▶ [TASK PROMPT]:
Transcribe all records exactly; omit pictures.

※

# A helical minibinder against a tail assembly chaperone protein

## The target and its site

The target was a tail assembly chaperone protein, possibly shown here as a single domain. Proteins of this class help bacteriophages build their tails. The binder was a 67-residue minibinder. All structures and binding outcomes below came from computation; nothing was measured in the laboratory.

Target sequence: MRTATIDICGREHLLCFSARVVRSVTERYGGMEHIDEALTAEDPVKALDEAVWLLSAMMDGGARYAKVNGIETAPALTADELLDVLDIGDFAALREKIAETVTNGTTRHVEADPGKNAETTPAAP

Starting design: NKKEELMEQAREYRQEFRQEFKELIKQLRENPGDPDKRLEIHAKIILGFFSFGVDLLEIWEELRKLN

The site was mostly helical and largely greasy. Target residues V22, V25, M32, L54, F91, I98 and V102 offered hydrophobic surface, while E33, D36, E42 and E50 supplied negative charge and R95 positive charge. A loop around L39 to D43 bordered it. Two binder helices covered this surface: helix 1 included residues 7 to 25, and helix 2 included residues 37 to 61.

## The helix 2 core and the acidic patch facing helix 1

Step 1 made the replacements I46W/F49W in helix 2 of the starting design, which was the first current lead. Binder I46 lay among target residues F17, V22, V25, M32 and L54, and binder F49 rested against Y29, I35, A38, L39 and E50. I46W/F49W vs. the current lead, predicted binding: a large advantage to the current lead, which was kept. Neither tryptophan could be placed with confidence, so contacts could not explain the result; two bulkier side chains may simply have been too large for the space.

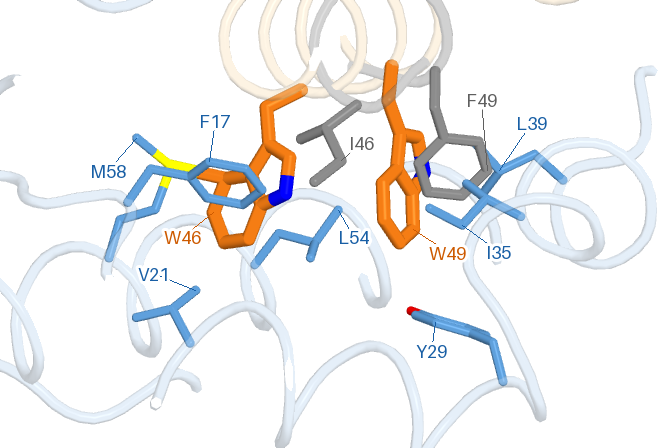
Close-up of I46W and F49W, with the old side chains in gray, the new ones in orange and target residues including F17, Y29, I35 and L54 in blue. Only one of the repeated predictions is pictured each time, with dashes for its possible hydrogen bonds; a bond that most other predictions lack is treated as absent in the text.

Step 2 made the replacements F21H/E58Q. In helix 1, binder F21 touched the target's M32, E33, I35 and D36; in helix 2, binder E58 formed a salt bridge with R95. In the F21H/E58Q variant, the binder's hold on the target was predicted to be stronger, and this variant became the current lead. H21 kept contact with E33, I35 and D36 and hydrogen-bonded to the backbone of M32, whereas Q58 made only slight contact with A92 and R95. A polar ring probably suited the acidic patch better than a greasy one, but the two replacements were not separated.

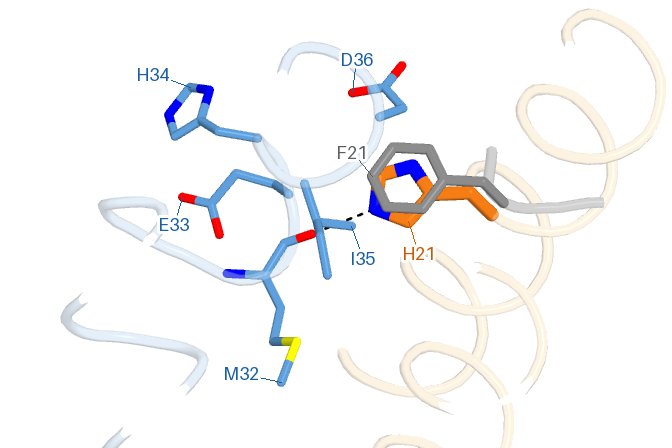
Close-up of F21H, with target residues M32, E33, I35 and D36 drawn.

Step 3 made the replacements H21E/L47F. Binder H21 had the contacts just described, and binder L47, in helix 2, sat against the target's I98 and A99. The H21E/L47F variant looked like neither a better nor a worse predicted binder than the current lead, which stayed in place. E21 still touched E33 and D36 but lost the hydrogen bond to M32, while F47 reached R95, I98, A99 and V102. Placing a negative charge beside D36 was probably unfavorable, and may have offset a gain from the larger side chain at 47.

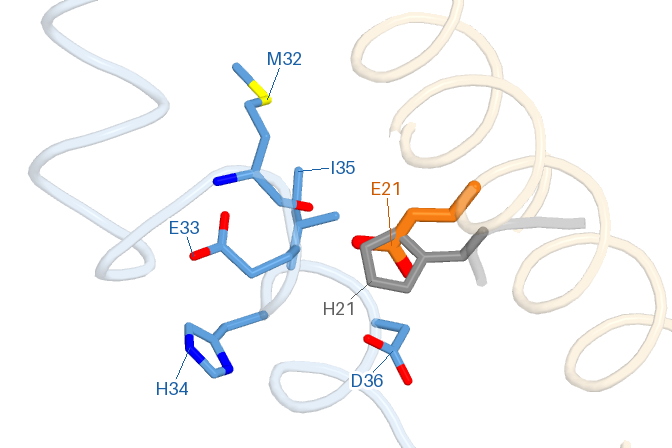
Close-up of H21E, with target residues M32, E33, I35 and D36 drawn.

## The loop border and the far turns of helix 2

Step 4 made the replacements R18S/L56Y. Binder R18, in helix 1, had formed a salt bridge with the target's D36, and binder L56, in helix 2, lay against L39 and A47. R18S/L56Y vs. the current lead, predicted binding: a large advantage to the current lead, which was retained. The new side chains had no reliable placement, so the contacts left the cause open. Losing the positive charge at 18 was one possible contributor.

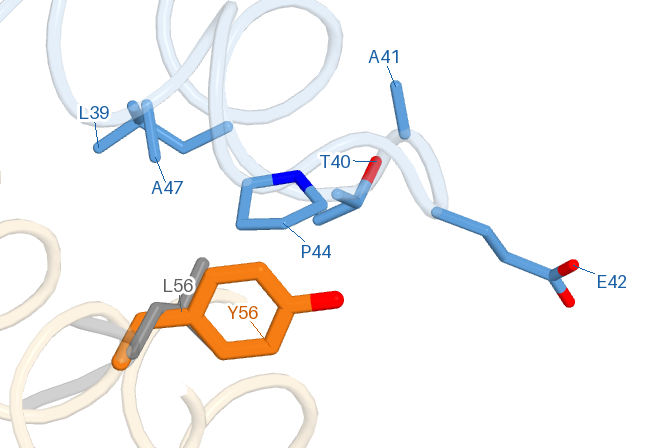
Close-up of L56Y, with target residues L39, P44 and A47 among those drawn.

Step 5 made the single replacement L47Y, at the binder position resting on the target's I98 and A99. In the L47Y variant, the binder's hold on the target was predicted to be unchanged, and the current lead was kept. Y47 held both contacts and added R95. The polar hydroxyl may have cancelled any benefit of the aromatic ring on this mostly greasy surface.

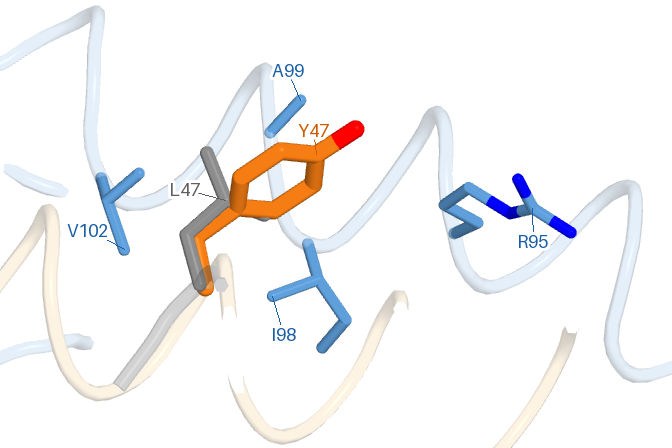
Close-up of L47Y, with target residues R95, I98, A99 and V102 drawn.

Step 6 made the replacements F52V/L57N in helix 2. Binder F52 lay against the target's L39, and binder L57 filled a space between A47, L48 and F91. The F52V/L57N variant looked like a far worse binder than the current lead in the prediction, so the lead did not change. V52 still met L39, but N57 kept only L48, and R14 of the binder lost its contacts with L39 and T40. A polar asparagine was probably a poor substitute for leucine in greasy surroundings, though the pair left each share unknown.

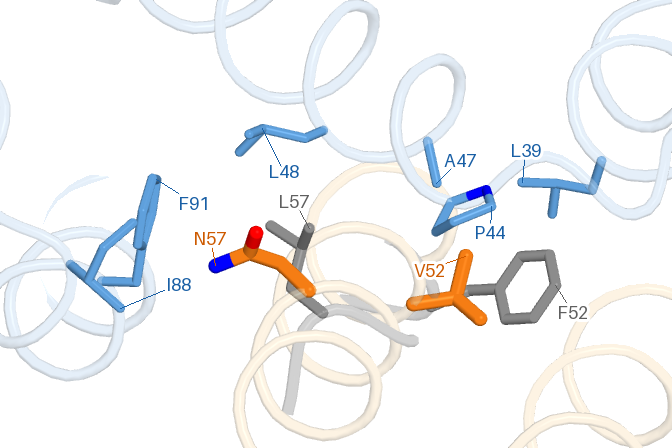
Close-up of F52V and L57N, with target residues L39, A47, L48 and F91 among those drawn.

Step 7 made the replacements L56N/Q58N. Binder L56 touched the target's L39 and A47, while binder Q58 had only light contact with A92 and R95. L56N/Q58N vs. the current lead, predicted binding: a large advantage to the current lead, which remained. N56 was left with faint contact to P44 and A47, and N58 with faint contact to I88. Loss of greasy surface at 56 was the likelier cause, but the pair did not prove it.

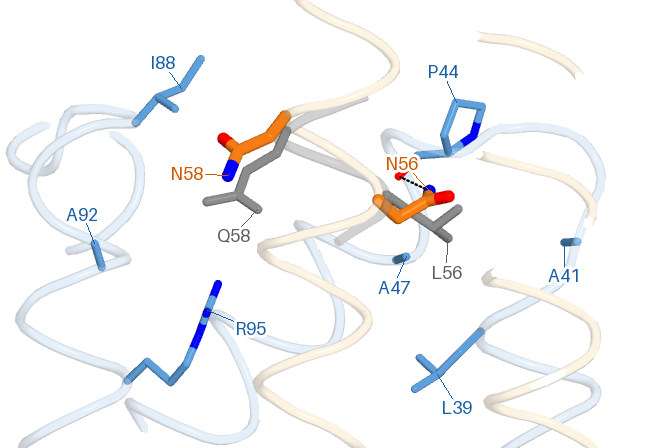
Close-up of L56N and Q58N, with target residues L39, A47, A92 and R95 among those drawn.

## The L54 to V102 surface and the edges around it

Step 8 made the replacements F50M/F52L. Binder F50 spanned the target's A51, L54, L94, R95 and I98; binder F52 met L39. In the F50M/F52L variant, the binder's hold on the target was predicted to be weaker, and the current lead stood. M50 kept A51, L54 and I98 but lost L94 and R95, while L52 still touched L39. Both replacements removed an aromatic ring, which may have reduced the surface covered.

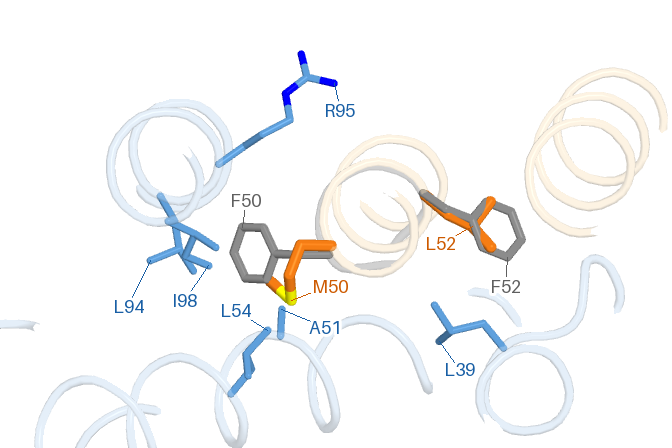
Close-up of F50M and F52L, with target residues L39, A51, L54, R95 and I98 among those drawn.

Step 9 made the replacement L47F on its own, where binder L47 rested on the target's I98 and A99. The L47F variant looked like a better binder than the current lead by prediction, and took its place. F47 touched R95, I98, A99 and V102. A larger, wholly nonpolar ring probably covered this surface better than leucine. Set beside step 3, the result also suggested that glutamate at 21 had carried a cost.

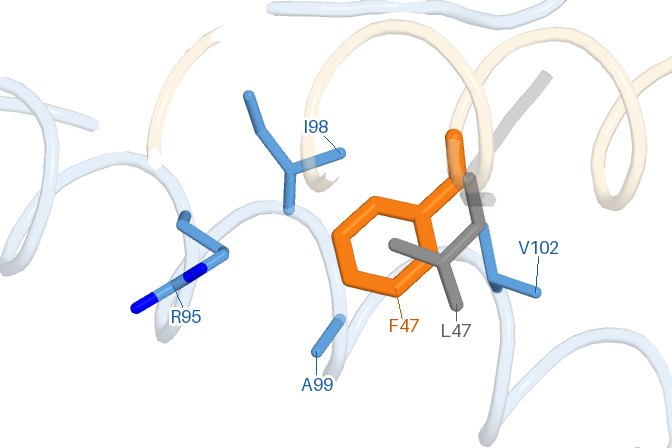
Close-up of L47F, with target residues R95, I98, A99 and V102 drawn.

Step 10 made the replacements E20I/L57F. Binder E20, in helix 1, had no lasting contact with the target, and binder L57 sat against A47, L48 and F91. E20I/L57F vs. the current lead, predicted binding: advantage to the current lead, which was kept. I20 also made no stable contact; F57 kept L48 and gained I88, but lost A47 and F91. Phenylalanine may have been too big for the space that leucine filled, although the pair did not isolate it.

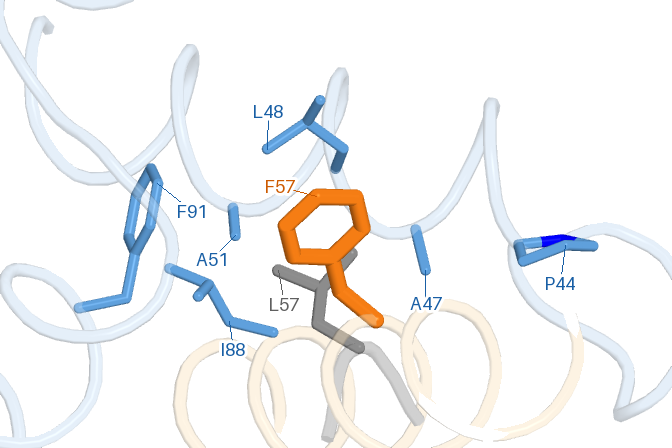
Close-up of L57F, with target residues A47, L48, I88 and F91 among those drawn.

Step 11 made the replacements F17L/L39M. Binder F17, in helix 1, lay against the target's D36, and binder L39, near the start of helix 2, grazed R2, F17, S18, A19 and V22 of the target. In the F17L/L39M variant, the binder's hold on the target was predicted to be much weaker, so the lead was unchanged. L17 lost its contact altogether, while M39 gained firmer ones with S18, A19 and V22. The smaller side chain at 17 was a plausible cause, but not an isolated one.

※

▶ [WORKED SOLUTION]:
# A helical minibinder against a tail assembly chaperone protein

## The target and its site

The target was a tail assembly chaperone protein, possibly shown here as a single domain. Proteins of this class help bacteriophages build their tails. The binder was a 67-residue minibinder. All structures and binding outcomes below came from computation; nothing was measured in the laboratory.

Target sequence: MRTATIDICGREHLLCFSARVVRSVTERYGGMEHIDEALTAEDPVKALDEAVWLLSAMMDGGARYAKVNGIETAPALTADELLDVLDIGDFAALREKIAETVTNGTTRHVEADPGKNAETTPAAP

Starting design: NKKEELMEQAREYRQEFRQEFKELIKQLRENPGDPDKRLEIHAKIILGFFSFGVDLLEIWEELRKLN

The site was mostly helical and largely greasy. Target residues V22, V25, M32, L54, F91, I98 and V102 offered hydrophobic surface, while E33, D36, E42 and E50 supplied negative charge and R95 positive charge. A loop around L39 to D43 bordered it. Two binder helices covered this surface: helix 1 included residues 7 to 25, and helix 2 included residues 37 to 61.

## The helix 2 core and the acidic patch facing helix 1

Step 1 made the replacements I46W/F49W in helix 2 of the starting design, which was the first current lead. Binder I46 lay among target residues F17, V22, V25, M32 and L54, and binder F49 rested against Y29, I35, A38, L39 and E50. I46W/F49W vs. the current lead, predicted binding: a large advantage to the current lead, which was kept. Neither tryptophan could be placed with confidence, so contacts could not explain the result; two bulkier side chains may simply have been too large for the space.

Close-up of I46W and F49W, with the old side chains in gray, the new ones in orange and target residues including F17, Y29, I35 and L54 in blue. Only one of the repeated predictions is pictured each time, with dashes for its possible hydrogen bonds; a bond that most other predictions lack is treated as absent in the text.

Step 2 made the replacements F21H/E58Q. In helix 1, binder F21 touched the target's M32, E33, I35 and D36; in helix 2, binder E58 formed a salt bridge with R95. In the F21H/E58Q variant, the binder's hold on the target was predicted to be stronger, and this variant became the current lead. H21 kept contact with E33, I35 and D36 and hydrogen-bonded to the backbone of M32, whereas Q58 made only slight contact with A92 and R95. A polar ring probably suited the acidic patch better than a greasy one, but the two replacements were not separated.

Close-up of F21H, with target residues M32, E33, I35 and D36 drawn.

Step 3 made the replacements H21E/L47F. Binder H21 had the contacts just described, and binder L47, in helix 2, sat against the target's I98 and A99. The H21E/L47F variant looked like neither a better nor a worse predicted binder than the current lead, which stayed in place. E21 still touched E33 and D36 but lost the hydrogen bond to M32, while F47 reached R95, I98, A99 and V102. Placing a negative charge beside D36 was probably unfavorable, and may have offset a gain from the larger side chain at 47.

Close-up of H21E, with target residues M32, E33, I35 and D36 drawn.

## The loop border and the far turns of helix 2

Step 4 made the replacements R18S/L56Y. Binder R18, in helix 1, had formed a salt bridge with the target's D36, and binder L56, in helix 2, lay against L39 and A47. R18S/L56Y vs. the current lead, predicted binding: a large advantage to the current lead, which was retained. The new side chains had no reliable placement, so the contacts left the cause open. Losing the positive charge at 18 was one possible contributor.

Close-up of L56Y, with target residues L39, P44 and A47 among those drawn.

Step 5 made the single replacement L47Y, at the binder position resting on the target's I98 and A99. In the L47Y variant, the binder's hold on the target was predicted to be unchanged, and the current lead was kept. Y47 held both contacts and added R95. The polar hydroxyl may have cancelled any benefit of the aromatic ring on this mostly greasy surface.

Close-up of L47Y, with target residues R95, I98, A99 and V102 drawn.

Step 6 made the replacements F52V/L57N in helix 2. Binder F52 lay against the target's L39, and binder L57 filled a space between A47, L48 and F91. The F52V/L57N variant looked like a far worse binder than the current lead in the prediction, so the lead did not change. V52 still met L39, but N57 kept only L48, and R14 of the binder lost its contacts with L39 and T40. A polar asparagine was probably a poor substitute for leucine in greasy surroundings, though the pair left each share unknown.

Close-up of F52V and L57N, with target residues L39, A47, L48 and F91 among those drawn.

Step 7 made the replacements L56N/Q58N. Binder L56 touched the target's L39 and A47, while binder Q58 had only light contact with A92 and R95. L56N/Q58N vs. the current lead, predicted binding: a large advantage to the current lead, which remained. N56 was left with faint contact to P44 and A47, and N58 with faint contact to I88. Loss of greasy surface at 56 was the likelier cause, but the pair did not prove it.

Close-up of L56N and Q58N, with target residues L39, A47, A92 and R95 among those drawn.

## The L54 to V102 surface and the edges around it

Step 8 made the replacements F50M/F52L. Binder F50 spanned the target's A51, L54, L94, R95 and I98; binder F52 met L39. In the F50M/F52L variant, the binder's hold on the target was predicted to be weaker, and the current lead stood. M50 kept A51, L54 and I98 but lost L94 and R95, while L52 still touched L39. Both replacements removed an aromatic ring, which may have reduced the surface covered.

Close-up of F50M and F52L, with target residues L39, A51, L54, R95 and I98 among those drawn.

Step 9 made the replacement L47F on its own, where binder L47 rested on the target's I98 and A99. The L47F variant looked like a better binder than the current lead by prediction, and took its place. F47 touched R95, I98, A99 and V102. A larger, wholly nonpolar ring probably covered this surface better than leucine. Set beside step 3, the result also suggested that glutamate at 21 had carried a cost.

Close-up of L47F, with target residues R95, I98, A99 and V102 drawn.

Step 10 made the replacements E20I/L57F. Binder E20, in helix 1, had no lasting contact with the target, and binder L57 sat against A47, L48 and F91. E20I/L57F vs. the current lead, predicted binding: advantage to the current lead, which was kept. I20 also made no stable contact; F57 kept L48 and gained I88, but lost A47 and F91. Phenylalanine may have been too big for the space that leucine filled, although the pair did not isolate it.

Close-up of L57F, with target residues A47, L48, I88 and F91 among those drawn.

Step 11 made the replacements F17L/L39M. Binder F17, in helix 1, lay against the target's D36, and binder L39, near the start of helix 2, grazed R2, F17, S18, A19 and V22 of the target. In the F17L/L39M variant, the binder's hold on the target was predicted to be much weaker, so the lead was unchanged. L17 lost its contact altogether, while M39 gained firmer ones with S18, A19 and V22. The smaller side chain at 17 was a plausible cause, but not an isolated one.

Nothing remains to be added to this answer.